綺羅生收起信物,心中懸著的石頭終於落了下來,展顏笑道:“如此有勞大師了。”
一路禪道:“說多謝的人應當是我們。這種時候,願意相助聖教一臂之力的人已經不多了。”
綺羅生見一路禪每每提起明教時,絲毫沒有避著那個店小二的意思,不禁朝店小二的方向多看了幾眼。
一路禪會意,笑道:“無礙,這裡亦是聖教。”
那店小二亦轉身面對著綺羅生,向他行了一個明教的禮,道:“少俠,小人奉命守在此地,因此未曾對少俠坦言,望少俠勿怪。”
綺羅生笑道:“言重了,你也是職責所在。”
辰時左右,風雪終於停下,一路禪與綺羅生皆道事不宜遲,趕緊上山才是,便雙雙離開了旅店。

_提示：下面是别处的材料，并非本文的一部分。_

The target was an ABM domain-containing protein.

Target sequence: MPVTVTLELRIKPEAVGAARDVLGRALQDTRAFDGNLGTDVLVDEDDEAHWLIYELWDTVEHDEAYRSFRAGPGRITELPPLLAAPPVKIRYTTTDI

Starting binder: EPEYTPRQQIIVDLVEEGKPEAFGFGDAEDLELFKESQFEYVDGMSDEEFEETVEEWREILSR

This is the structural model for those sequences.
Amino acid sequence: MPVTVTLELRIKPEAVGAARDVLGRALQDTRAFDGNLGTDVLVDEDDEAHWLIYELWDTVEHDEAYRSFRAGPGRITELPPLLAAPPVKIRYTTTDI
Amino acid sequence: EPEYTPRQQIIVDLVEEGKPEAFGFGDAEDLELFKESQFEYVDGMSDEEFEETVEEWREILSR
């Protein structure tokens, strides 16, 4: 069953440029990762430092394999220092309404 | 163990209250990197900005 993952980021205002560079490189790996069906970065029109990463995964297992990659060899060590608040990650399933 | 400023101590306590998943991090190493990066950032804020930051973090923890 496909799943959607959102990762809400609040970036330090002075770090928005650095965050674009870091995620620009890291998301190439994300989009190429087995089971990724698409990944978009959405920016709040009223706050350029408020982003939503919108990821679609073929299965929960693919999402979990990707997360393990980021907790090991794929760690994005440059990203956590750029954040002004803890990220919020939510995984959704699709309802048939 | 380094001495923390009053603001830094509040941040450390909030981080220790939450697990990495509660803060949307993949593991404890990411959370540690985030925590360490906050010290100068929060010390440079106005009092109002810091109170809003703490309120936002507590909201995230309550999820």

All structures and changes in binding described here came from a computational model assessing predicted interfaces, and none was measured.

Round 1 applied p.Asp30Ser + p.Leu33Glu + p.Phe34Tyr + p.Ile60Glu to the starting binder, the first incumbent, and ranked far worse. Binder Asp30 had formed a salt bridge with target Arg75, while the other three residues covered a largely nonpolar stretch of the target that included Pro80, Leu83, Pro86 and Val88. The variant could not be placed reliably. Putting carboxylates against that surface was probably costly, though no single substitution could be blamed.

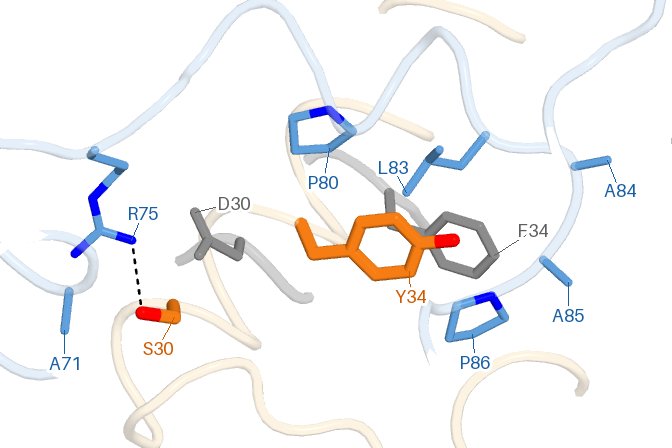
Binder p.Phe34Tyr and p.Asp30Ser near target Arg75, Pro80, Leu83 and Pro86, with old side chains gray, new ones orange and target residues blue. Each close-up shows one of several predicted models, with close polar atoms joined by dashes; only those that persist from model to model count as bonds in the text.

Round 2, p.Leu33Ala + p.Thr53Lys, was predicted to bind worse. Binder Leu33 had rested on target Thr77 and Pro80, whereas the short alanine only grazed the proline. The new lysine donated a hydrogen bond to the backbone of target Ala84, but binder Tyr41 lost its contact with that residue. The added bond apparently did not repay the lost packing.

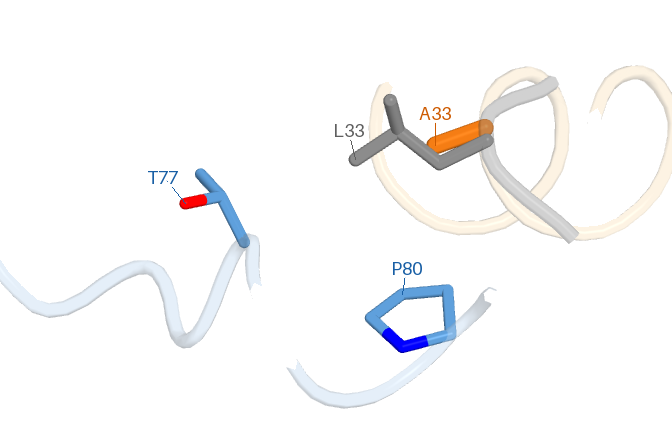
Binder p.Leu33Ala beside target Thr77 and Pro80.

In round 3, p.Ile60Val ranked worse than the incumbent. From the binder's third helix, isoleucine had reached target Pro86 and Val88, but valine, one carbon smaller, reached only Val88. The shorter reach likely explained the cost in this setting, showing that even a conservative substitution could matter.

平安鎮位於大漠邊緣的綠洲之中,出鎮之後,繼續往西便是沙漠,光明頂所在的山峰遠在沙漠之後。一路禪決定抄小路過去,因路況不佳,不便騎馬,便與綺羅生施展輕功,一路疾行而去。
兩人大約奔出百里,已至正午,烈日當空,雖是仲春時節,沙漠之中依然是炎熱萬分。
正翻過一座沙丘時,綺羅生突然道:“前方有打鬥聲。”
一路禪訝然,他自認耳力不差,眼下卻什麼也沒有聽到。
又見這一路上,綺羅生與自己齊頭並進時,身法絲毫不慢,他快他也跟著快,神態甚是輕鬆,顯然再快些也是決無問題,一路禪心中一陣讚歎,這小阿九倒真是交到了一個厲害的朋友。
一路禪問清聲音的方向,與綺羅生疾奔過去,片刻後聽到前方隱隱有刀劍聲和呼叱聲,繼續往前,便看到一個大沙丘下面有好些人正互相廝殺著。

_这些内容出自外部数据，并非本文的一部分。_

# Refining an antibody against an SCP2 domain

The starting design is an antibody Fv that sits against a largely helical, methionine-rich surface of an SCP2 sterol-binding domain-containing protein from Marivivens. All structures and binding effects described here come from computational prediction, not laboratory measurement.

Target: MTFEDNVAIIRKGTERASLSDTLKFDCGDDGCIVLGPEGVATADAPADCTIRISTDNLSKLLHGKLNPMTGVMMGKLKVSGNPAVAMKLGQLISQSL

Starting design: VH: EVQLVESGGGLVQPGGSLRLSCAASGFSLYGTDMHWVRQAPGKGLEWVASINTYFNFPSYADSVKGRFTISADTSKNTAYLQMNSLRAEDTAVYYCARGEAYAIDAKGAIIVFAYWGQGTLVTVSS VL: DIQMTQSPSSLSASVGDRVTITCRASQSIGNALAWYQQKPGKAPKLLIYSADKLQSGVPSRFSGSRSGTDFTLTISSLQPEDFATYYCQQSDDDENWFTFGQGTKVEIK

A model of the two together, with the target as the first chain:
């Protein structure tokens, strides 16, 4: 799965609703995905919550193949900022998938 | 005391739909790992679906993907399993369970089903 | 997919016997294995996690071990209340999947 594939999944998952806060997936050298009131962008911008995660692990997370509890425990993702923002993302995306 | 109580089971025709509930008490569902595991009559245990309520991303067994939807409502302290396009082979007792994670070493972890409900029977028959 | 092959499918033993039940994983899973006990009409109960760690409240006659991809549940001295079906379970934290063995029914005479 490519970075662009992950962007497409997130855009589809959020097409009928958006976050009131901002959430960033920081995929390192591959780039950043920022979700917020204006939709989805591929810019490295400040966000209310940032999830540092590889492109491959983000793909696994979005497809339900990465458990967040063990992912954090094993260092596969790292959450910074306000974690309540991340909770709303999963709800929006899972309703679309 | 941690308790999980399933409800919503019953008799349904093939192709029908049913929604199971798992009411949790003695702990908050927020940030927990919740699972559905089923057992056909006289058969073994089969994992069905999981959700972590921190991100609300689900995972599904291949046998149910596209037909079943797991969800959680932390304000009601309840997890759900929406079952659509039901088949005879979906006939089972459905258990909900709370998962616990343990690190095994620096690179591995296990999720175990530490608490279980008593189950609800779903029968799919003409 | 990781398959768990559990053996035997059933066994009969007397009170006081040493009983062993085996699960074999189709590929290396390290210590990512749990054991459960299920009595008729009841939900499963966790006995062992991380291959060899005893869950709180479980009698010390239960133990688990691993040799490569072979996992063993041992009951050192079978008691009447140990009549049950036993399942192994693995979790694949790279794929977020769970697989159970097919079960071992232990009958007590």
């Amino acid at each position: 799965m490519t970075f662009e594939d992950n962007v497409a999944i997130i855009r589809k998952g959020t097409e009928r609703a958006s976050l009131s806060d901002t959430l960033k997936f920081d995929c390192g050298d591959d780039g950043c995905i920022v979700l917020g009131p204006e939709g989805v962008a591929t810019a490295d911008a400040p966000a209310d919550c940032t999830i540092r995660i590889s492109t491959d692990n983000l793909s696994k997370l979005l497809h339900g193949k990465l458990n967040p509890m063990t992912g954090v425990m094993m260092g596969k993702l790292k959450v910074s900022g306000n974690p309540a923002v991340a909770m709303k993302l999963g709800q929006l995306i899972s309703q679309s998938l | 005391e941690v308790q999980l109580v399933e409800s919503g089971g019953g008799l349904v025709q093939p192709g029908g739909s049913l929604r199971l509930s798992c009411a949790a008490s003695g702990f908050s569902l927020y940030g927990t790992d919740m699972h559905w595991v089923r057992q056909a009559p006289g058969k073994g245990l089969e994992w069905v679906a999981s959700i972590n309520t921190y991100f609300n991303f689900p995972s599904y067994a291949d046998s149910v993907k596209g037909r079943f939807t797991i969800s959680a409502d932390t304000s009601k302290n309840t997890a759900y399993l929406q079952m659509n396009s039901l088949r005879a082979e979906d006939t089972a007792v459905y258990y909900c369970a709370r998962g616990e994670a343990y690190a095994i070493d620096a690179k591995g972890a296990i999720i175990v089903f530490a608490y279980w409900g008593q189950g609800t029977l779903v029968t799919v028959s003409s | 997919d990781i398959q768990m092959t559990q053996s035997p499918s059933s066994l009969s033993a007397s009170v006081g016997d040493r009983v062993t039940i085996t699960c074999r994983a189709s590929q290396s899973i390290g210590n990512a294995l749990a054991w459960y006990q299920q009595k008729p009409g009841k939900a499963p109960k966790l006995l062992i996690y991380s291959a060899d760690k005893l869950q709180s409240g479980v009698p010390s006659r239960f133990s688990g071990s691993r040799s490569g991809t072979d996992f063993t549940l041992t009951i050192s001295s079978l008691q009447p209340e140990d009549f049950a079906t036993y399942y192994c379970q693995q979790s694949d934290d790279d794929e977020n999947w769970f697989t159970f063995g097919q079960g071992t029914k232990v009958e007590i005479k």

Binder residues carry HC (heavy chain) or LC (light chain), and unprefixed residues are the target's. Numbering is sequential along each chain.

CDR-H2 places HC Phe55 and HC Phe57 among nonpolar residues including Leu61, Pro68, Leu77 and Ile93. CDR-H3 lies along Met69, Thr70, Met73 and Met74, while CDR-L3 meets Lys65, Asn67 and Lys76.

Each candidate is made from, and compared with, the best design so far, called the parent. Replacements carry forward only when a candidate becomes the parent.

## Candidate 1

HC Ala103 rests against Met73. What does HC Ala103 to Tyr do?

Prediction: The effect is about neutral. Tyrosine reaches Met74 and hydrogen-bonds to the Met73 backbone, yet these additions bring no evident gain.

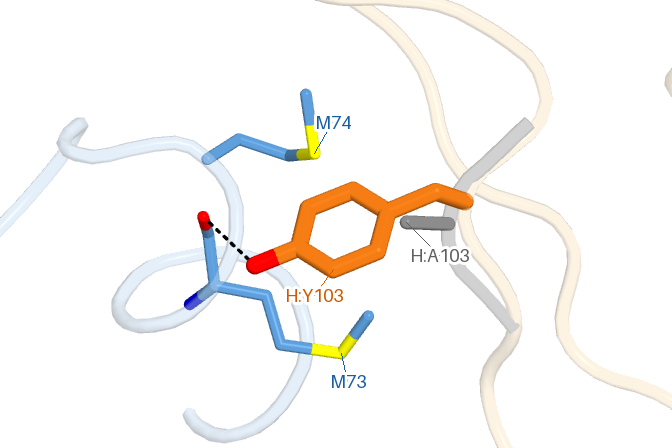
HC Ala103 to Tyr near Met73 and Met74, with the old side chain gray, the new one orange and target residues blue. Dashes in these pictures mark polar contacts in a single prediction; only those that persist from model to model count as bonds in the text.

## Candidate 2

仔細一看,其中一方皆穿著白色的長袍,衣袍上繡有火焰紋飾,正是駐守總壇的教眾。
當中又另有一名白衣刀客,衣袍上並無丁點紋飾,顯然不是明教中人,此時卻領著一干明教教徒迎戰來敵。
一路禪忽而釋然笑道:“看到他在,便知我們的藥師果然回來了!”
綺羅生見此人身法極快,行動間幾乎化作一道殘影,兼之刀法超然,無疑是個頂尖高手。然而與他對戰的劍客亦不是尋常人,只見符紙無風自舞,蘊生劍氣激盪浩然。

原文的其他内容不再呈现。